Problem: Count how many lines below include the string "target", and give that number without anything else.

******

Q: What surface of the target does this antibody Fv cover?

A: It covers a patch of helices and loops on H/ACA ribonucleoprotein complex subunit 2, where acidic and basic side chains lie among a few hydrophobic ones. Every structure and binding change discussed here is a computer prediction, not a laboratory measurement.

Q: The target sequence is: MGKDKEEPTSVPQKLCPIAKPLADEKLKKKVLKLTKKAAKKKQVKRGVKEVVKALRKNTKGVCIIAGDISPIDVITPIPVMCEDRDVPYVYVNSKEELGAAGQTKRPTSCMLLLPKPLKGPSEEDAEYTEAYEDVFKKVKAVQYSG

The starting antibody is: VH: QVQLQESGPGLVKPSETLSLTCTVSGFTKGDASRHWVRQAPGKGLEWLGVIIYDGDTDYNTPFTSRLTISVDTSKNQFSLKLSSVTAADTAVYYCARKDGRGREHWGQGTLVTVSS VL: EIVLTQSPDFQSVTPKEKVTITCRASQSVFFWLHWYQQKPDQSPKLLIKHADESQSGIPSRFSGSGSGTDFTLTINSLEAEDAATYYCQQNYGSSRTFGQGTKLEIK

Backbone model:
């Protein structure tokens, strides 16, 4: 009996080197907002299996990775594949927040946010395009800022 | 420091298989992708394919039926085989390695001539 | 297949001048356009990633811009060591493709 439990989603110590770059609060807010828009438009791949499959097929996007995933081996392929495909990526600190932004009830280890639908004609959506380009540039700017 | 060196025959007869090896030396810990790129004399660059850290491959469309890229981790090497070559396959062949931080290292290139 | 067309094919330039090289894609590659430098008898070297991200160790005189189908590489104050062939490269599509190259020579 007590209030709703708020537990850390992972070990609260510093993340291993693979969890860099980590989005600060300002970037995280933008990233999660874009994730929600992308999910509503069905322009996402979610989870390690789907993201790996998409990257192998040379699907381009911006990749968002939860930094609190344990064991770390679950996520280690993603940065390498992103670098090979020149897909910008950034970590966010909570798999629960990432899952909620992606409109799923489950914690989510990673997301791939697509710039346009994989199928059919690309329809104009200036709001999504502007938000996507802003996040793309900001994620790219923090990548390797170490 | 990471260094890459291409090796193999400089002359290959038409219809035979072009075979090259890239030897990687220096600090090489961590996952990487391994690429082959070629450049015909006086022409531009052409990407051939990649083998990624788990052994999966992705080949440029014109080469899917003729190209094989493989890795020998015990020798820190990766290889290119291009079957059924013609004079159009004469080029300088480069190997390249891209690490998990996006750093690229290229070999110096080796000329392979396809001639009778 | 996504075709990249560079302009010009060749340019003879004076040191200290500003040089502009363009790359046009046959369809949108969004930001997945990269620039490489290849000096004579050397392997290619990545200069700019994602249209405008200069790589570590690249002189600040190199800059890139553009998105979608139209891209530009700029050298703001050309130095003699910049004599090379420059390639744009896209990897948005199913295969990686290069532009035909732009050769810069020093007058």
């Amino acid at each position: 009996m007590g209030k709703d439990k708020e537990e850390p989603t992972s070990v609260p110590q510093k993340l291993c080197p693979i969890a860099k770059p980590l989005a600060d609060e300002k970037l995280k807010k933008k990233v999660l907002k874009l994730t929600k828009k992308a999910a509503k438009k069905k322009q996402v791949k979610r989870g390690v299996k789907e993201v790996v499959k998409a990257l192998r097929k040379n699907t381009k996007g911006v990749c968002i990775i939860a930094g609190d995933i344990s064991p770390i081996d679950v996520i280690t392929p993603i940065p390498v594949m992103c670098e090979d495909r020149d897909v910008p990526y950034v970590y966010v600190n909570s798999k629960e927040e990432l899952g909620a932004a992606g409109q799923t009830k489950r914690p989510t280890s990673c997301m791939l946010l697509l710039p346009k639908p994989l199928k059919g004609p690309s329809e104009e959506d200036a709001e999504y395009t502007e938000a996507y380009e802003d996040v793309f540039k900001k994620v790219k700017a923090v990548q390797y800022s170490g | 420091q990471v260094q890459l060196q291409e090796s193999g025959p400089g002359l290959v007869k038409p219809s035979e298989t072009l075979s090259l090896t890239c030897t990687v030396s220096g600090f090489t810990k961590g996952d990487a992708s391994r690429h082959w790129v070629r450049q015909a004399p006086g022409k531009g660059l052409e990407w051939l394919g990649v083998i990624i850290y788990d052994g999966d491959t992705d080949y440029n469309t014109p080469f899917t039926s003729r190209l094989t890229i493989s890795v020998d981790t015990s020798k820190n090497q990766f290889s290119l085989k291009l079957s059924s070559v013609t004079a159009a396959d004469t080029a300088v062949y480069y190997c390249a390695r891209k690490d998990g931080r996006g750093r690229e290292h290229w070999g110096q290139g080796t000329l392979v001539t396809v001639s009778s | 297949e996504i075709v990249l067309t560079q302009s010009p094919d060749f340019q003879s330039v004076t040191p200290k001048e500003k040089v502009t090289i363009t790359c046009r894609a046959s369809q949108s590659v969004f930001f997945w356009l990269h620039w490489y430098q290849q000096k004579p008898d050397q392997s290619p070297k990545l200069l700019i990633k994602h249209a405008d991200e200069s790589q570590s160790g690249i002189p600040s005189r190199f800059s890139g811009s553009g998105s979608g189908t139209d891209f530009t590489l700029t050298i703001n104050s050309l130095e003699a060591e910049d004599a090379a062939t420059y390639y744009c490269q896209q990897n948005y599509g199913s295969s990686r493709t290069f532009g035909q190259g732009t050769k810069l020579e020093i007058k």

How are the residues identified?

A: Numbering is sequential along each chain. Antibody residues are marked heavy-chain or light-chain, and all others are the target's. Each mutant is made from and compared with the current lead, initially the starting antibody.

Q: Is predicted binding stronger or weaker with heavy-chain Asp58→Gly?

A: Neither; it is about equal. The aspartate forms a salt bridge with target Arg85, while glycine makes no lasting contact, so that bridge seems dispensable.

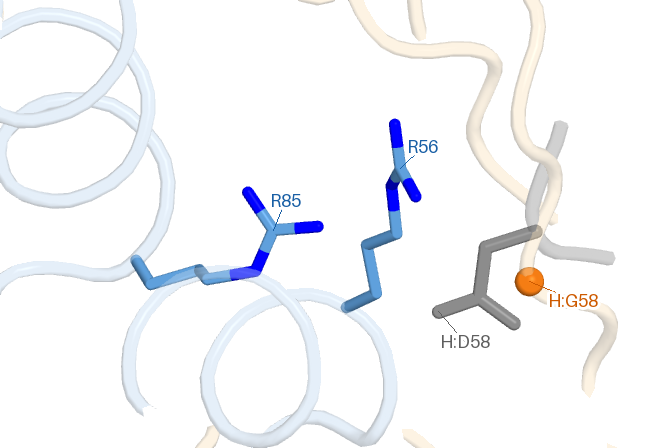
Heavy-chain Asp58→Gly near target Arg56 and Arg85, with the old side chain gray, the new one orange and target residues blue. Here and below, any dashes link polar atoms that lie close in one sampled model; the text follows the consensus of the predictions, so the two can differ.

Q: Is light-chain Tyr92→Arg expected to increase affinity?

******

Task output: 5